Task – Your answer should consist of the lines below that hold the word "overlaid".

==*==

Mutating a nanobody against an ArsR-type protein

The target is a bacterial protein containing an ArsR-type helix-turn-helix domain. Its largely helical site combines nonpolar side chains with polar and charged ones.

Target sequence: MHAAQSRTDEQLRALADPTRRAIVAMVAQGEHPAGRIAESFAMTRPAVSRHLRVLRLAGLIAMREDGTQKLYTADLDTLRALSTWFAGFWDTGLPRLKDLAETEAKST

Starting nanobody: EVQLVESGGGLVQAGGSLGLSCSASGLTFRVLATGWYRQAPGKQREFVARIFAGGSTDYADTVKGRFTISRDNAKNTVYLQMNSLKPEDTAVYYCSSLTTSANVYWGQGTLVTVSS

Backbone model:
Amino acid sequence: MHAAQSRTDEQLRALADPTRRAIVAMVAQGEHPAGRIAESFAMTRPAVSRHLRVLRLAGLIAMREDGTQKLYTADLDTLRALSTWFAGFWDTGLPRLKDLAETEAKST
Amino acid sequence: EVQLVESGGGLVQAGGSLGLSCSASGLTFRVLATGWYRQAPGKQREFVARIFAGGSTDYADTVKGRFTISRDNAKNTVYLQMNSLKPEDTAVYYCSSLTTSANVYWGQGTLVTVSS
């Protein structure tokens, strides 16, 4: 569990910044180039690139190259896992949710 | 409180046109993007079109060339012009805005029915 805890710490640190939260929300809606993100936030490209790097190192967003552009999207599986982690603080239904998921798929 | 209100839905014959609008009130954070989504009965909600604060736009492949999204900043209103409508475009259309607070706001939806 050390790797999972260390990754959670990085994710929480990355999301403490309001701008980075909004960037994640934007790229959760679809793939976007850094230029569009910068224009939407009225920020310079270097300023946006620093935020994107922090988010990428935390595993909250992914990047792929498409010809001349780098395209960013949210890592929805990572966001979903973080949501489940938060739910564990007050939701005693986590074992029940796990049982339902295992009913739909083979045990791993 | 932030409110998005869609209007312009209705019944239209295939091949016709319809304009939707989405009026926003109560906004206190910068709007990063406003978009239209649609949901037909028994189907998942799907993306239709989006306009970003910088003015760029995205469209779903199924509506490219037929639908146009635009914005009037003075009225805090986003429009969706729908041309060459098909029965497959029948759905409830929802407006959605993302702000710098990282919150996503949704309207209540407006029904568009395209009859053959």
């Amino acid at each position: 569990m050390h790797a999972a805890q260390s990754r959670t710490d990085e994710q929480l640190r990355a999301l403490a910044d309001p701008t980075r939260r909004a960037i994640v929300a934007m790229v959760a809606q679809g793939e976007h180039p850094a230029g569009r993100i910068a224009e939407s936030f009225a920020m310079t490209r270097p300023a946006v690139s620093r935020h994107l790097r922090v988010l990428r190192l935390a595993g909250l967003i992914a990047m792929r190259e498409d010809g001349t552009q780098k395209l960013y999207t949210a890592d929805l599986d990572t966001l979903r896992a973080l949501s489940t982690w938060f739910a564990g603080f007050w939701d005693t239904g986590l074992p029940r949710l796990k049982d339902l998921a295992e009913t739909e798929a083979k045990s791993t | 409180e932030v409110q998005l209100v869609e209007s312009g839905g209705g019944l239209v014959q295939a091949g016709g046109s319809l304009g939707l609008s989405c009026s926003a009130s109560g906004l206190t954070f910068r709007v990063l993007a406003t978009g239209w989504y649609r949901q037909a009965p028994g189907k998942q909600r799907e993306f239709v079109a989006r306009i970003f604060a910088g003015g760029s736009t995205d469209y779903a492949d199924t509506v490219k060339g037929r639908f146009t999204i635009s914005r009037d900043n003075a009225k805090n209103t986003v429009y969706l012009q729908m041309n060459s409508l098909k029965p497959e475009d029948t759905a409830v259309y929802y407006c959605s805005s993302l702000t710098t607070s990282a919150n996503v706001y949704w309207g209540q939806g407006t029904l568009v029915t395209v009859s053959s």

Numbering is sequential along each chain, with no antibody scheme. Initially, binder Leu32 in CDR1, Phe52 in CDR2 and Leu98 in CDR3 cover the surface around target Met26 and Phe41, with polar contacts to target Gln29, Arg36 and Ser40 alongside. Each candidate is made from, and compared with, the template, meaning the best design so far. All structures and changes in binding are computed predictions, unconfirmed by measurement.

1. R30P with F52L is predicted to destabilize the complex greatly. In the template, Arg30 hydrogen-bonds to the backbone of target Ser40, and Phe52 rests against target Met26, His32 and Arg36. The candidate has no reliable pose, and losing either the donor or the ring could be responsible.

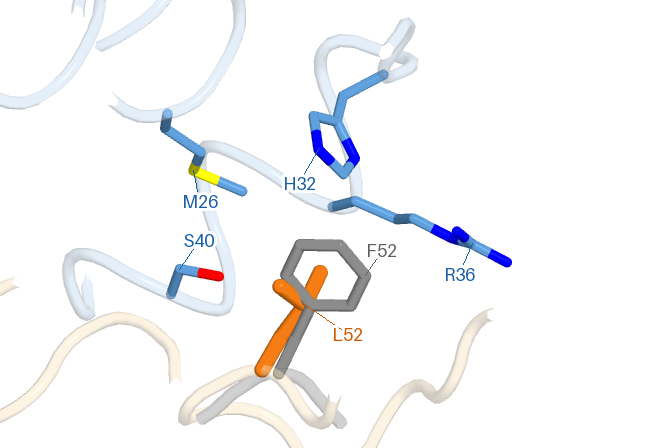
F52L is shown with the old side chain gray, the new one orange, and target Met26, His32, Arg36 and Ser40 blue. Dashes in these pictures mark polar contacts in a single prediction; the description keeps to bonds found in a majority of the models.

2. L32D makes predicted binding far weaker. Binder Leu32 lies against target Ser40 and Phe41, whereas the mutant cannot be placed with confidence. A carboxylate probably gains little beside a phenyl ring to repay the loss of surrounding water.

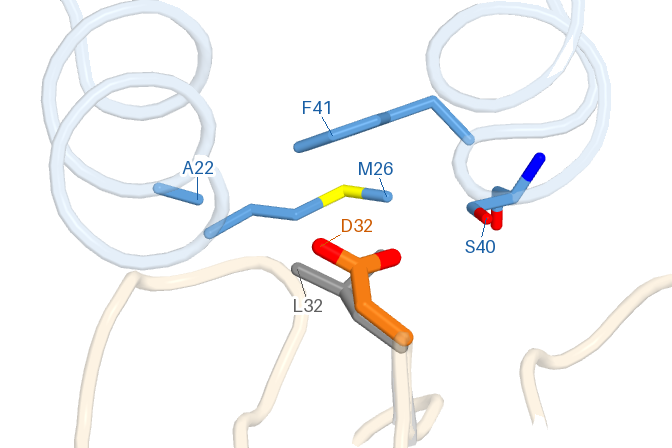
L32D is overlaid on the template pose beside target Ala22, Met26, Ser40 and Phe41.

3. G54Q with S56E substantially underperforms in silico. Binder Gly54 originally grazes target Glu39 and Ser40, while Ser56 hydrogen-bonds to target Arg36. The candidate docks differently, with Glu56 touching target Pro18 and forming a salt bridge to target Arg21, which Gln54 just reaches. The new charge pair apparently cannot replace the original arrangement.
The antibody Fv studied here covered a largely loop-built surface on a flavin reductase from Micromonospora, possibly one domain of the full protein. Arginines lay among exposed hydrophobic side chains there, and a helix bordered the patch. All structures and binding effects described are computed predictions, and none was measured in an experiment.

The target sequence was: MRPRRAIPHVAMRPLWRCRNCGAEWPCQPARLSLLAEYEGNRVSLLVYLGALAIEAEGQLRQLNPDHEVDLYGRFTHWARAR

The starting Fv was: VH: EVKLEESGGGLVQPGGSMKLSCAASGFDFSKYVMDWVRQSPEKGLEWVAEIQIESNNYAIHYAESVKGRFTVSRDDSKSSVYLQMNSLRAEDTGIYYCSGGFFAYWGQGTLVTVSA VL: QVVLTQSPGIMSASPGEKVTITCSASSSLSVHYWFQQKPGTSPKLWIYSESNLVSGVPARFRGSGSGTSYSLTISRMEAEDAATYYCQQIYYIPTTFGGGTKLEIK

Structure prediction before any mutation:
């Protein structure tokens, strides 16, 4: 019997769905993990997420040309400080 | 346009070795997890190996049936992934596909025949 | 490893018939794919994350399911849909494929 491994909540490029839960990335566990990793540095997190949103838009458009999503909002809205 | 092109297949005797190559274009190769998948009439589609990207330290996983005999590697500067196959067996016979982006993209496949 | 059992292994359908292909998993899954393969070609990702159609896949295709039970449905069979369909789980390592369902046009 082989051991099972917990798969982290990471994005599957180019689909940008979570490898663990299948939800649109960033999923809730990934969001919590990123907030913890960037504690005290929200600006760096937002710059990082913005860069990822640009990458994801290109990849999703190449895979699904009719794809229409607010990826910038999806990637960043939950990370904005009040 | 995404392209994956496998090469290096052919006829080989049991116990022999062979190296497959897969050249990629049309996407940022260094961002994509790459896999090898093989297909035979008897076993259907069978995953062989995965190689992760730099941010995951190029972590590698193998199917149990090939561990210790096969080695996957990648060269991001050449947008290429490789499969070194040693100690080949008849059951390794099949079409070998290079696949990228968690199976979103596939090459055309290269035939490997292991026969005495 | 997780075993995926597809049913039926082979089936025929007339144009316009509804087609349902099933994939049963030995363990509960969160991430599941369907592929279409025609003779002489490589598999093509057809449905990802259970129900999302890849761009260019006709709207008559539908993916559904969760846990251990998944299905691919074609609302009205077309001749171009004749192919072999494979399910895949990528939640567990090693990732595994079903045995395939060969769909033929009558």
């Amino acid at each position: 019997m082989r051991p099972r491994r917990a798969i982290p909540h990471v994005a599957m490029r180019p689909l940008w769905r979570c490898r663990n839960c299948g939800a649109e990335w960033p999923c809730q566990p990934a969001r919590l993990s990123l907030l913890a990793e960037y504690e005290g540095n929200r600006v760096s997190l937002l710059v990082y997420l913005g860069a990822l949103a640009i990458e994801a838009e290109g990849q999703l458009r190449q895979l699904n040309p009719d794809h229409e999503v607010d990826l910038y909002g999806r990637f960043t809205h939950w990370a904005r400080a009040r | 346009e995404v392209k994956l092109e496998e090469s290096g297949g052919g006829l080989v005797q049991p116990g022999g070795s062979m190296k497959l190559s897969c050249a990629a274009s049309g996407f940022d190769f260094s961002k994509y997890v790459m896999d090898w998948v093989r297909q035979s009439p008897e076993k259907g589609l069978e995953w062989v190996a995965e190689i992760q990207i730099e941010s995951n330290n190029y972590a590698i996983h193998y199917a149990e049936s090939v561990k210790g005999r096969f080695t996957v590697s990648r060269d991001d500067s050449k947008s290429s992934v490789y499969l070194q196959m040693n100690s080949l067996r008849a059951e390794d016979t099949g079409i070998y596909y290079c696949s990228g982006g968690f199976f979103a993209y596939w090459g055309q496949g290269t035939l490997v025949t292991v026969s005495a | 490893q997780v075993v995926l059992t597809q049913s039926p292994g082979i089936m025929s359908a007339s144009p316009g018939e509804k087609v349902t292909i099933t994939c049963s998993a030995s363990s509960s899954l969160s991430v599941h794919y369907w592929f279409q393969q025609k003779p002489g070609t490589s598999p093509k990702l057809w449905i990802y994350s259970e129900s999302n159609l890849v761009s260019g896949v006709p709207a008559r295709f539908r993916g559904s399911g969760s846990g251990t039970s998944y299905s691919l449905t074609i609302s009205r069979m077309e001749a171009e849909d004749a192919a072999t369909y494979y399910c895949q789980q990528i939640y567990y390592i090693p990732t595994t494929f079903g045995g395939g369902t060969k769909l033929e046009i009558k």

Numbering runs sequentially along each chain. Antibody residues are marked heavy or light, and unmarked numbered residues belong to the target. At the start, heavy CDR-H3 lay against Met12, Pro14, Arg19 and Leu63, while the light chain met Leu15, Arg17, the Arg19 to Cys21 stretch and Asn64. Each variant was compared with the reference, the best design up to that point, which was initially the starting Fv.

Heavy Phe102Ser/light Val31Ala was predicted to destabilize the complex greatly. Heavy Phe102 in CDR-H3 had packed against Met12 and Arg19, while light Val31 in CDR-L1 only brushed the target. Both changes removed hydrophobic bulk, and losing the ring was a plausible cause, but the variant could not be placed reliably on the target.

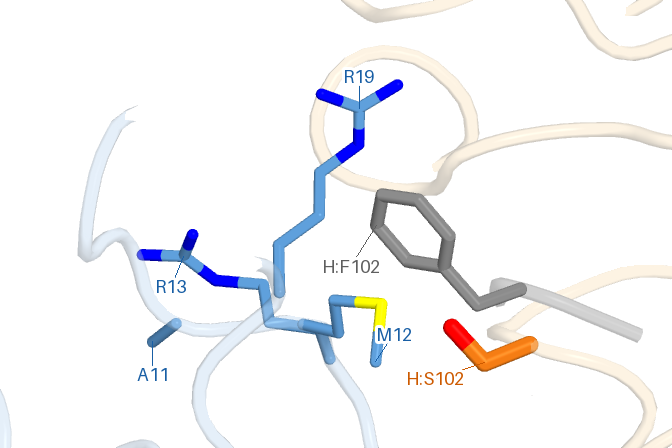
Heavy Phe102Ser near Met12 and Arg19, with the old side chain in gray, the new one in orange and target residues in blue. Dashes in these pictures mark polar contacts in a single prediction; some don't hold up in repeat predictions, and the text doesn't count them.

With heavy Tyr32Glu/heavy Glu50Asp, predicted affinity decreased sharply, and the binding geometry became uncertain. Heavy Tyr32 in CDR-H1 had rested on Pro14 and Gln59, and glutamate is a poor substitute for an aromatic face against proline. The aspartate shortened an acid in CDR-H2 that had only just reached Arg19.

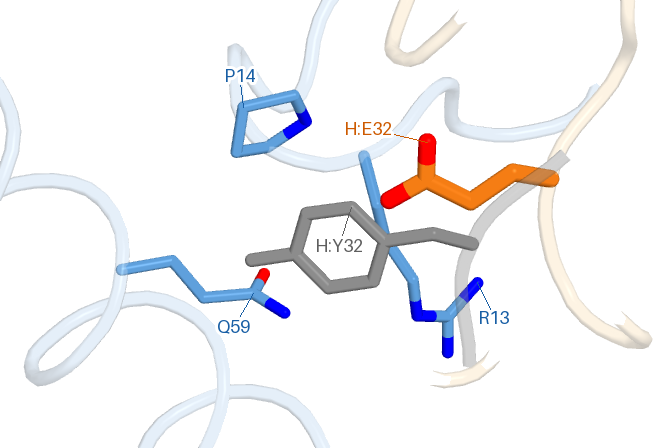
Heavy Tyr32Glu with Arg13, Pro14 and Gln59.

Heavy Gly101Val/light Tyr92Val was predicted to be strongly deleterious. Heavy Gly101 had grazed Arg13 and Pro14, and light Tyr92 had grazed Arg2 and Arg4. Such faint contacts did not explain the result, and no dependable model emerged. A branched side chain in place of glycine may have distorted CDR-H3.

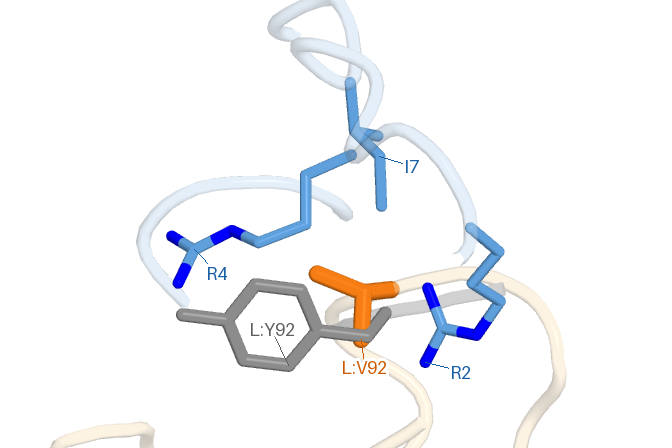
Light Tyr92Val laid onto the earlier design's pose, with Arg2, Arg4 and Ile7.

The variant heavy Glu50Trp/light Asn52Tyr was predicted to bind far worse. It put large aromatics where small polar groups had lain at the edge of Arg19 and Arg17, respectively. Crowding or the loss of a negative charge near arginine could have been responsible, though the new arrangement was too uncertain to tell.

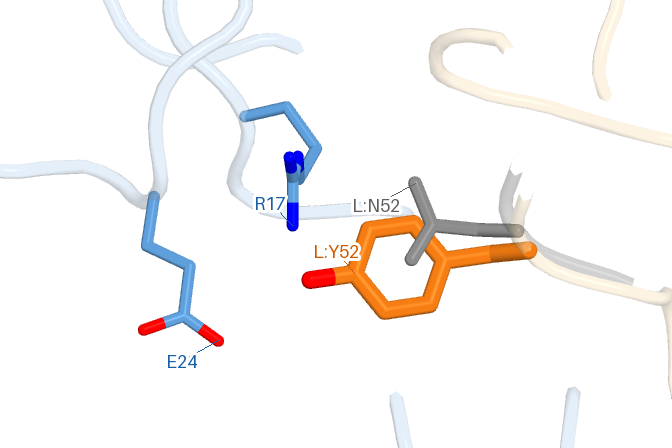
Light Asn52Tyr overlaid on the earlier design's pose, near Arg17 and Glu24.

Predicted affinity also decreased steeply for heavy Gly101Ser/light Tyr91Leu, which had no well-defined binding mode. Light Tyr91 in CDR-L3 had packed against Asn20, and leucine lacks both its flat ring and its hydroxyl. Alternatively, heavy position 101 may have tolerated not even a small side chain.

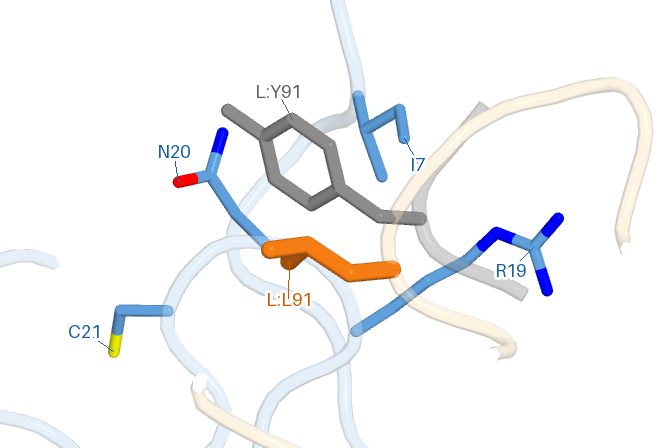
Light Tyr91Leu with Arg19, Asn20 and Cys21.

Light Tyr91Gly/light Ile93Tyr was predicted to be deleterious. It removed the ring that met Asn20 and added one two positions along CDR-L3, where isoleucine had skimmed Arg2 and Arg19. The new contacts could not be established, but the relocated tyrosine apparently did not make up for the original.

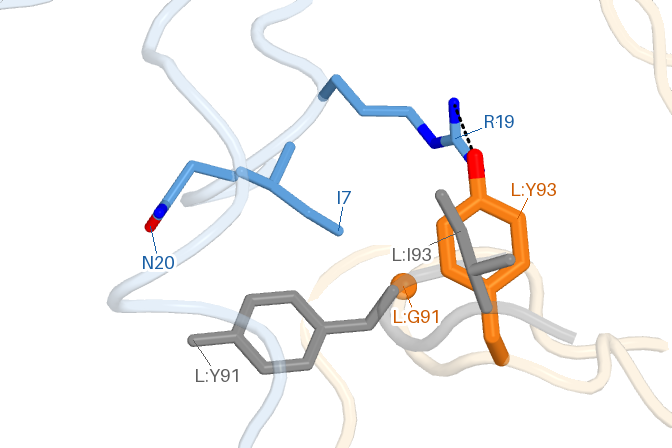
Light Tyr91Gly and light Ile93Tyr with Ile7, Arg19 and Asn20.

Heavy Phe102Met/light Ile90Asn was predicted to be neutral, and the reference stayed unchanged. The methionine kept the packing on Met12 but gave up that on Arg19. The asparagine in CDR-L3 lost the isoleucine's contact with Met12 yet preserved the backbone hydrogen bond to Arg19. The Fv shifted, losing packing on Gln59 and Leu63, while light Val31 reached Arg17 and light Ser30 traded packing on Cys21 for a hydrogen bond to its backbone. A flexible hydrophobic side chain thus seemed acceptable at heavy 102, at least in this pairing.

==*==

Solution to this task –
L32D is overlaid on the template pose beside target Ala22, Met26, Ser40 and Phe41.
Light Asn52Tyr overlaid on the earlier design's pose, near Arg17 and Glu24.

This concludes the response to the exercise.